Second, there’s some misuse, in my view, of the statements of Senator Charles Pinckney in 1800, prior to the Twelfth Amendment, and who, it’s worth noting, was promptly outvoted on the issue when the Senate immediately considered the topic. It’s true that Pinckney spoke at length that it was state legislatures, not Congress, that should resolve the disputes over electors. Yoo & Delahunty say that Pinckney is “substantially correct,” then go on to reject half of his argument–namely, “Pinckney seems to have assumed that all potential disputes over the electors and their votes could be decided internally within the states, leaving no place for federal review. Other Framers likely shared that assumption. But that assumption has proven to be incorrect.”

That’s not “substantially correct.” Pinckney left it to X not Y to resolve disputes. To say he’s right by saying “not Y” doesn’t say much, without also saying that X is right. For, I assume, Pinckney would recoil even more at the concept of the vice president usurping the role of the state legislature.

But it also misses a lot of what Pinckney has to say in his March 28, 1800 speech .”Congress have no power to interfere except in the manner I shall hereafter detail,” he opens. That is, there are powers of Congress here. He notes the propriety of the Act of 1792 on the topic, for instance.

Elsewhere, he notes, the Constitution gives “to Congress no interference in or control over the election of President. It is made their duty to count the votes in a convention of both Houses, and for the President of the Senate to declare who has the majority of votes of the electors so transmitted.” Congress counts. The President of the Senate neither counts nor resolves disputes.

But another objection of Pinckney’s is that he just doesn’t want to answer the hard questions at the moment.

Elsewhere he states, “[S]uppose a State Legislature should so far forget its duty as not to pass the manner in which, within the proper time, electors of a President should be elected, and the people should, notwithstanding, assemble and elect under a different authority: would the votes of the electors, under these circumstances, be receivable?
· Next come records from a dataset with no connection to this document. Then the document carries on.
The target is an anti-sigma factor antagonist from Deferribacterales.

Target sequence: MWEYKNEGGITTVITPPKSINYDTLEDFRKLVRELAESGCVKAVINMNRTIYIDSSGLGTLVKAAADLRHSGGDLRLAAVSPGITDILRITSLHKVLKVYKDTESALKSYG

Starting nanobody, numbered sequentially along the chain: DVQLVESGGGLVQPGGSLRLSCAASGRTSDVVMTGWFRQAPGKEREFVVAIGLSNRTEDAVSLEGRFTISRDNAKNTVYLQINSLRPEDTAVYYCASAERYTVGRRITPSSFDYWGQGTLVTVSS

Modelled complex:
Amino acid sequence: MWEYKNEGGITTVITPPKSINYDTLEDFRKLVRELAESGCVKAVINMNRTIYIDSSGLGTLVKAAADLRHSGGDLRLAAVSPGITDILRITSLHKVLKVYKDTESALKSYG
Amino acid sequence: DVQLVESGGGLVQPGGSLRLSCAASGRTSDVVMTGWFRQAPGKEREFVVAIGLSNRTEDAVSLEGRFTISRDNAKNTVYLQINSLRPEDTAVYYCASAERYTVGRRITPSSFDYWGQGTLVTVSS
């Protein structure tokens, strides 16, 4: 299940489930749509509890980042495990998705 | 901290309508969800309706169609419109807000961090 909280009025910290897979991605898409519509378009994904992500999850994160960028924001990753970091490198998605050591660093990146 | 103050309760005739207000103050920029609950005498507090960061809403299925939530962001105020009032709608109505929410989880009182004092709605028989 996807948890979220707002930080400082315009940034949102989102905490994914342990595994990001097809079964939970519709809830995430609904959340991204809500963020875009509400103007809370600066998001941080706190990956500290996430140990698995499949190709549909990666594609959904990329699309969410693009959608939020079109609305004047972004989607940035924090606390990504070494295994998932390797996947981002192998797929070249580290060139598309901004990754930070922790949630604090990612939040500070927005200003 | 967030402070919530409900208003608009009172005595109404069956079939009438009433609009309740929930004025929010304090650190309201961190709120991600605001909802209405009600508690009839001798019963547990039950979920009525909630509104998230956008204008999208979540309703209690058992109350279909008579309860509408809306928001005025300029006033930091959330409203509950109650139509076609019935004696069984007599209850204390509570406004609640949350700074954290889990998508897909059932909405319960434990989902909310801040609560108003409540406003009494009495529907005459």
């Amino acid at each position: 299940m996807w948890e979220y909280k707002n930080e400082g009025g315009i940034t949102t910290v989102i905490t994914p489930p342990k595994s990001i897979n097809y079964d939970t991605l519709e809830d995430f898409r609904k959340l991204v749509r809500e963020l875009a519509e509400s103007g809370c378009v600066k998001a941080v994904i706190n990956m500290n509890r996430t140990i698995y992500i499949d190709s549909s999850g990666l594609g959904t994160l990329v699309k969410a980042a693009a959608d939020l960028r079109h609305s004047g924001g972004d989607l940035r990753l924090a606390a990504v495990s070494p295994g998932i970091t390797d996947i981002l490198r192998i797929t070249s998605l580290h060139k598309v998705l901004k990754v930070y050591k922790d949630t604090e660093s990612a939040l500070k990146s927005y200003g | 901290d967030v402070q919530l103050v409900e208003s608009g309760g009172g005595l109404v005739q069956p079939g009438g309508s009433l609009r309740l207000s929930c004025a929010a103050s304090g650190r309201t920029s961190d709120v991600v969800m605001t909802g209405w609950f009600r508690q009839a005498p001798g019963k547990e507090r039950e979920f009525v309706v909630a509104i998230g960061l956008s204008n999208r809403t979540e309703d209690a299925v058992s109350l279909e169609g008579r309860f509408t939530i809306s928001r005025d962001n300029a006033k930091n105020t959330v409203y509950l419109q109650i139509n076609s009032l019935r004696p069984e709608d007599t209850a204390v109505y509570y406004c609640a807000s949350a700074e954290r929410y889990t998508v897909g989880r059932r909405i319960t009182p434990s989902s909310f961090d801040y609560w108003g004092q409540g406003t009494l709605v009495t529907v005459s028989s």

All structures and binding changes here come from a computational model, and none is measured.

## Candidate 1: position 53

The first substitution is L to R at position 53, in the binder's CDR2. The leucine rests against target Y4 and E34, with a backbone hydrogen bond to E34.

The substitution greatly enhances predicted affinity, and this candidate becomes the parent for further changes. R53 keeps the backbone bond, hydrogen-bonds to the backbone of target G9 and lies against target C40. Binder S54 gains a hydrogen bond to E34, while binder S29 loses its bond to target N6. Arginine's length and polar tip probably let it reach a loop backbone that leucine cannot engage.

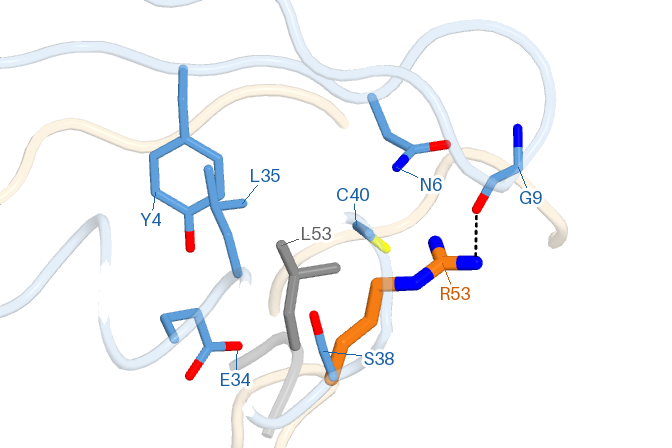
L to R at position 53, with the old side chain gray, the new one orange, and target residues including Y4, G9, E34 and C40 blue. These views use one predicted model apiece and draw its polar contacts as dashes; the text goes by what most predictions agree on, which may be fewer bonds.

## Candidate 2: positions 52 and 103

Or, suppose that two different sets of electors should insist that they were constitutionally elected, and that double returns should be transmitted, one certified by the Governor of the State, and the other not; which are to be received, and who is to have the power to decide to which the preference is to be given?

“On this subject I am to remark, that the Constitution supposes a mutual confidence to exist between the Federal and State Governments; that not only in its formation, but in the strict and honorable performance of their relative duties, there will be the greatest punctuality and exactness; that neglect, and particularly refusal, on the part of either must endanger the existence of both; and that until the case does actually arise it is extremely impolitic in either to suspect it, and particularly to adopt measures in anticipation, on suspicions unsupported by proofs, to meet situations that have never yet occurred, or probably never will . . . .”

Pinckney acknowledges that state dispute resolution mechanisms may not solve the problem, but he insists that the question should simply not be answered until a problem arises. That is, it would infringe on state autonomy to doubt them at this stage.

And, finally, given that majorities of both houses of Congress (despite Pinckney’s failed floor statements) agreed that it had the power to count votes and resolve disputes in 1800 (even if it couldn’t agree on the language of a bill), it seems strange to say that the subsequent enactment of the Twelfth Amendment a few years later disclaimed the very power members of Congress believed they already possessed. It’s for this crucial reason to separate the original public meaning of Article II with the original public meaning of the Twelfth Amendment. The latter is best read as ratifying the practices of Congress, including the scope of its practices (e.g., appointing tellers to tabulate the votes, a task not given to the President of the Senate) at the time.